Data excerpts:
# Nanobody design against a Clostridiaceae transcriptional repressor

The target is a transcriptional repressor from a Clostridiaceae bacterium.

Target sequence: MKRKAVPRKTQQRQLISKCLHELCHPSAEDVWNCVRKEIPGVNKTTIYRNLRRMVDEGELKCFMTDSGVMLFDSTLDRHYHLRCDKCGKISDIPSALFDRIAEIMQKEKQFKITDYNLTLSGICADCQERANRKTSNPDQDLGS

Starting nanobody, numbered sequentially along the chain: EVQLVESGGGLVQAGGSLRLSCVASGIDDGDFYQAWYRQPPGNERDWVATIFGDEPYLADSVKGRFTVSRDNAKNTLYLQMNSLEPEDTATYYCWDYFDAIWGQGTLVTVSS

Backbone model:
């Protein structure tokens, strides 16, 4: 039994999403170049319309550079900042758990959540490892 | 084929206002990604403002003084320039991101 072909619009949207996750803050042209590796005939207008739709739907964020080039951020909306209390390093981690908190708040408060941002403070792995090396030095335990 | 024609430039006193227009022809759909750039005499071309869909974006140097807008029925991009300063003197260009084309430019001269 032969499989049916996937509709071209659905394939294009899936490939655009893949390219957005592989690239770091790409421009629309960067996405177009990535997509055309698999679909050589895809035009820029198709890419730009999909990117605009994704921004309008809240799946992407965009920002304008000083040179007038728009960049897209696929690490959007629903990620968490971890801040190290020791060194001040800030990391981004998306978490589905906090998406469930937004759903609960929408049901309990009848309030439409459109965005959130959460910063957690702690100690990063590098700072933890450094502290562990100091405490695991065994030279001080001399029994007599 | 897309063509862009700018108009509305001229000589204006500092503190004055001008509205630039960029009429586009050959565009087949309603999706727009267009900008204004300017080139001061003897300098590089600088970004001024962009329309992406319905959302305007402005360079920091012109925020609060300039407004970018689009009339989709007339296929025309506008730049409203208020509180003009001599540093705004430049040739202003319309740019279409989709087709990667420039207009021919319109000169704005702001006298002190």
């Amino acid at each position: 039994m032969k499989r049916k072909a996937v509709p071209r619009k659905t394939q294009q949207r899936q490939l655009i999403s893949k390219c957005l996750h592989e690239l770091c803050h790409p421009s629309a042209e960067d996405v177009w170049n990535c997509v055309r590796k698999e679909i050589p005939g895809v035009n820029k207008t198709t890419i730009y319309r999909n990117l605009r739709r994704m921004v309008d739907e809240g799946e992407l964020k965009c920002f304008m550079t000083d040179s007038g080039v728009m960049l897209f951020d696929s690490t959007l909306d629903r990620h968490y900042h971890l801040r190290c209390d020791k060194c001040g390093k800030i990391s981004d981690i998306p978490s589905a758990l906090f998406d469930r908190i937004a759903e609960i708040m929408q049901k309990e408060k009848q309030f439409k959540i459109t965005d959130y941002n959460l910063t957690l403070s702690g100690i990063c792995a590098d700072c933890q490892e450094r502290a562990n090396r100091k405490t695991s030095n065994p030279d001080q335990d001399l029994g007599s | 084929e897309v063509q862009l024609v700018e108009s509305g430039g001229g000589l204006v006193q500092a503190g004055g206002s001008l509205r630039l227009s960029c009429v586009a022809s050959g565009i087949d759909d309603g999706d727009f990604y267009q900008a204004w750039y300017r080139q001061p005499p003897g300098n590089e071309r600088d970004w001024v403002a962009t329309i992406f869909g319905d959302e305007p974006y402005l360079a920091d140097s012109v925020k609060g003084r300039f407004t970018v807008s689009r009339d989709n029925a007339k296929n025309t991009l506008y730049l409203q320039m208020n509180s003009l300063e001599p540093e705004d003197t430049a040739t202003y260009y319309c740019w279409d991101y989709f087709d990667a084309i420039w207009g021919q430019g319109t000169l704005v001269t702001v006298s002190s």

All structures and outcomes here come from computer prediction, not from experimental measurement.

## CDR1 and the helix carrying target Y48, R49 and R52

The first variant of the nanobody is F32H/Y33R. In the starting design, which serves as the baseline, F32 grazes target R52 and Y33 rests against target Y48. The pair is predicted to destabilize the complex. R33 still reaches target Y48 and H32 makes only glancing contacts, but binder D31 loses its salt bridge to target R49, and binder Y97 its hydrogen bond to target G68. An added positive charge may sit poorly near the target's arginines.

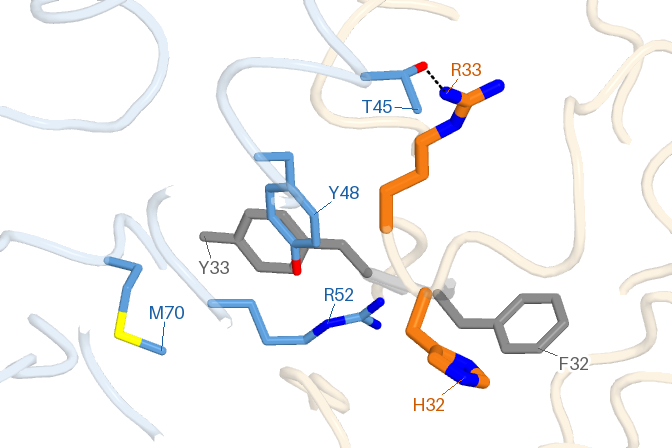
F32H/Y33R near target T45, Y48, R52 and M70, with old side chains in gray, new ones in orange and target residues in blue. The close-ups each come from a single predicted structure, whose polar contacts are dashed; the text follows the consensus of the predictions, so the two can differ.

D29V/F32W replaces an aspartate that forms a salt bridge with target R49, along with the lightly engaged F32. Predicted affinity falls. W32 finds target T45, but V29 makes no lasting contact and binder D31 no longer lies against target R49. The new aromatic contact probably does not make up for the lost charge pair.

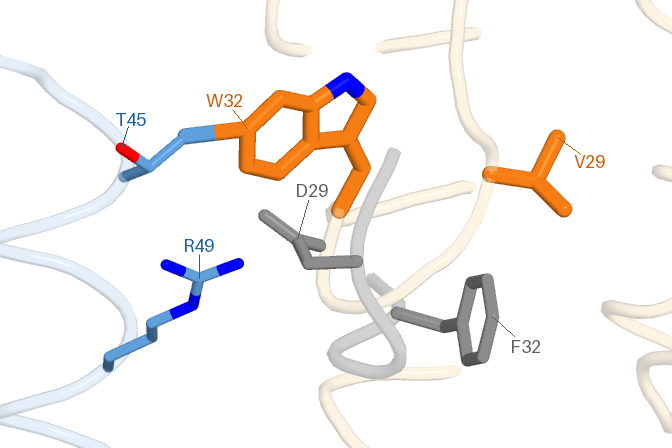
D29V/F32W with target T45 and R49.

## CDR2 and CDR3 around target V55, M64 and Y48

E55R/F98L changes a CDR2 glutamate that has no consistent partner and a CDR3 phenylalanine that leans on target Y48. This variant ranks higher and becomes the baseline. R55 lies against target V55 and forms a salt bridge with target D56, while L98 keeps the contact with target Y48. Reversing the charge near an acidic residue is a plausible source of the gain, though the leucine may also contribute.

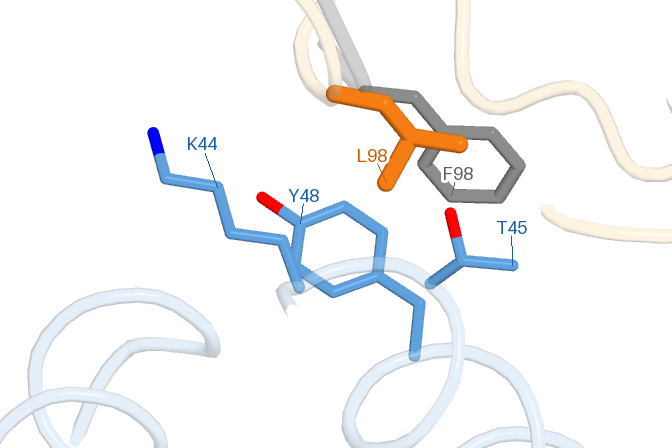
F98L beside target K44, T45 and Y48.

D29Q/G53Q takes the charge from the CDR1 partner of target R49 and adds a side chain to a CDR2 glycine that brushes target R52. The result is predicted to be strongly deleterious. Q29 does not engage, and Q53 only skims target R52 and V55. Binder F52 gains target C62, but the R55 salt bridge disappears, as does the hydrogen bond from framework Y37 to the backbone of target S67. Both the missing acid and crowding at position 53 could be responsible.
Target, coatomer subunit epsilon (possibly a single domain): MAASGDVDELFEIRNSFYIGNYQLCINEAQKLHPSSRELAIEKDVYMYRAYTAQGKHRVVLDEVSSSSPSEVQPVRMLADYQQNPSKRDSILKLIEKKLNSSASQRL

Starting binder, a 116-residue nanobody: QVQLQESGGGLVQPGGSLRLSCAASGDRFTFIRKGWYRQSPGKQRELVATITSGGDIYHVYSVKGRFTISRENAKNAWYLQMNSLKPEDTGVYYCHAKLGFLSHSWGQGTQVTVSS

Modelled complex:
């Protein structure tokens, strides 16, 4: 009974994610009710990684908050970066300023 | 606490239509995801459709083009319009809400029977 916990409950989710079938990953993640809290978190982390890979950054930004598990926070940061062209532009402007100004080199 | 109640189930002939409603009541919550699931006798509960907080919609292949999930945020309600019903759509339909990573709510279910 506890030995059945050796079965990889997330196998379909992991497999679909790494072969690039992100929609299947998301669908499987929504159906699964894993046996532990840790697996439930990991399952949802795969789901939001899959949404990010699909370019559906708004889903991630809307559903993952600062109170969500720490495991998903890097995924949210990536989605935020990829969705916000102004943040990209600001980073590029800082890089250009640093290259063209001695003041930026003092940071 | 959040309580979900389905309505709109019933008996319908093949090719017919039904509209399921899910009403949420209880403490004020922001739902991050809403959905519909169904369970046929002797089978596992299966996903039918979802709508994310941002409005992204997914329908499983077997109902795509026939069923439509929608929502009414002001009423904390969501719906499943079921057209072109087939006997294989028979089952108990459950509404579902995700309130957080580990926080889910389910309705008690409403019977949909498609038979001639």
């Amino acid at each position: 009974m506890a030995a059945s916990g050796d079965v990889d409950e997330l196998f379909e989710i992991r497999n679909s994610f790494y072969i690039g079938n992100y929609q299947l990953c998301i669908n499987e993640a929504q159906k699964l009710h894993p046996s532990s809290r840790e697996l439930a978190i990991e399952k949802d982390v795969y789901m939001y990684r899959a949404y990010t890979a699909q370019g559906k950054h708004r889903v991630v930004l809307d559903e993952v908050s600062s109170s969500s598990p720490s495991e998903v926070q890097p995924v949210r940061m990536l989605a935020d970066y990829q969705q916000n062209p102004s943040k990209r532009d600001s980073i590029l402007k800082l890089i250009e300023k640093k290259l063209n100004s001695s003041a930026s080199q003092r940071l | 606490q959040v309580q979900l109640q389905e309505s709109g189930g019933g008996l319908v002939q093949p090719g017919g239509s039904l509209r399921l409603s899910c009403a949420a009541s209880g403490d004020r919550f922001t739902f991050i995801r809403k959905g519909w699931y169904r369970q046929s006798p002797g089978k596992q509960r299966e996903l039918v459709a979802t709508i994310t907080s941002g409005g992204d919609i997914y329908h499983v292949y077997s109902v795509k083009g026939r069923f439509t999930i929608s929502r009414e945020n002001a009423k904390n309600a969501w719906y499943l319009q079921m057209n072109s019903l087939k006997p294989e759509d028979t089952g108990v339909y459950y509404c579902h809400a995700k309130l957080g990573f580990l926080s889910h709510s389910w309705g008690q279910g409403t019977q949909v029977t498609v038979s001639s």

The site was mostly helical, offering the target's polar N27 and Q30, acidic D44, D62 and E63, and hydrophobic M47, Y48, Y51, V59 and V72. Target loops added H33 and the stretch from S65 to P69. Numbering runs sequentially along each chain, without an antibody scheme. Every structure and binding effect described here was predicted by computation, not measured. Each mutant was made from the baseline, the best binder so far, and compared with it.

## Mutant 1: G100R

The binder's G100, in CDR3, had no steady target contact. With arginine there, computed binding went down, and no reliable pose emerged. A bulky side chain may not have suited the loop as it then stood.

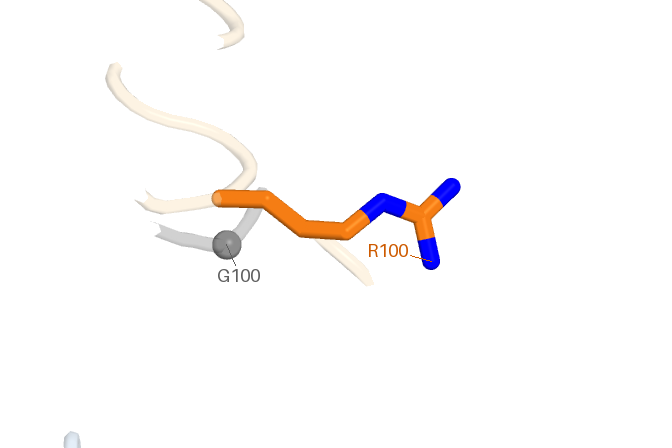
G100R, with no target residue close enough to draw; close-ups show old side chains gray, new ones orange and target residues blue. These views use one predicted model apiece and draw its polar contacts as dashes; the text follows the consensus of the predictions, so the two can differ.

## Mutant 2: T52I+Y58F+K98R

[GOAL OF THE EXERCISE]
Restate word for word the lines from the line with "The site was" to the last line of the records above, inclusive, and omit every picture.

[OUTPUT FOR THIS TASK]
The site was mostly helical, offering the target's polar N27 and Q30, acidic D44, D62 and E63, and hydrophobic M47, Y48, Y51, V59 and V72. Target loops added H33 and the stretch from S65 to P69. Numbering runs sequentially along each chain, without an antibody scheme. Every structure and binding effect described here was predicted by computation, not measured. Each mutant was made from the baseline, the best binder so far, and compared with it.

## Mutant 1: G100R

The binder's G100, in CDR3, had no steady target contact. With arginine there, computed binding went down, and no reliable pose emerged. A bulky side chain may not have suited the loop as it then stood.

G100R, with no target residue close enough to draw; close-ups show old side chains gray, new ones orange and target residues blue. These views use one predicted model apiece and draw its polar contacts as dashes; the text follows the consensus of the predictions, so the two can differ.

## Mutant 2: T52I+Y58F+K98R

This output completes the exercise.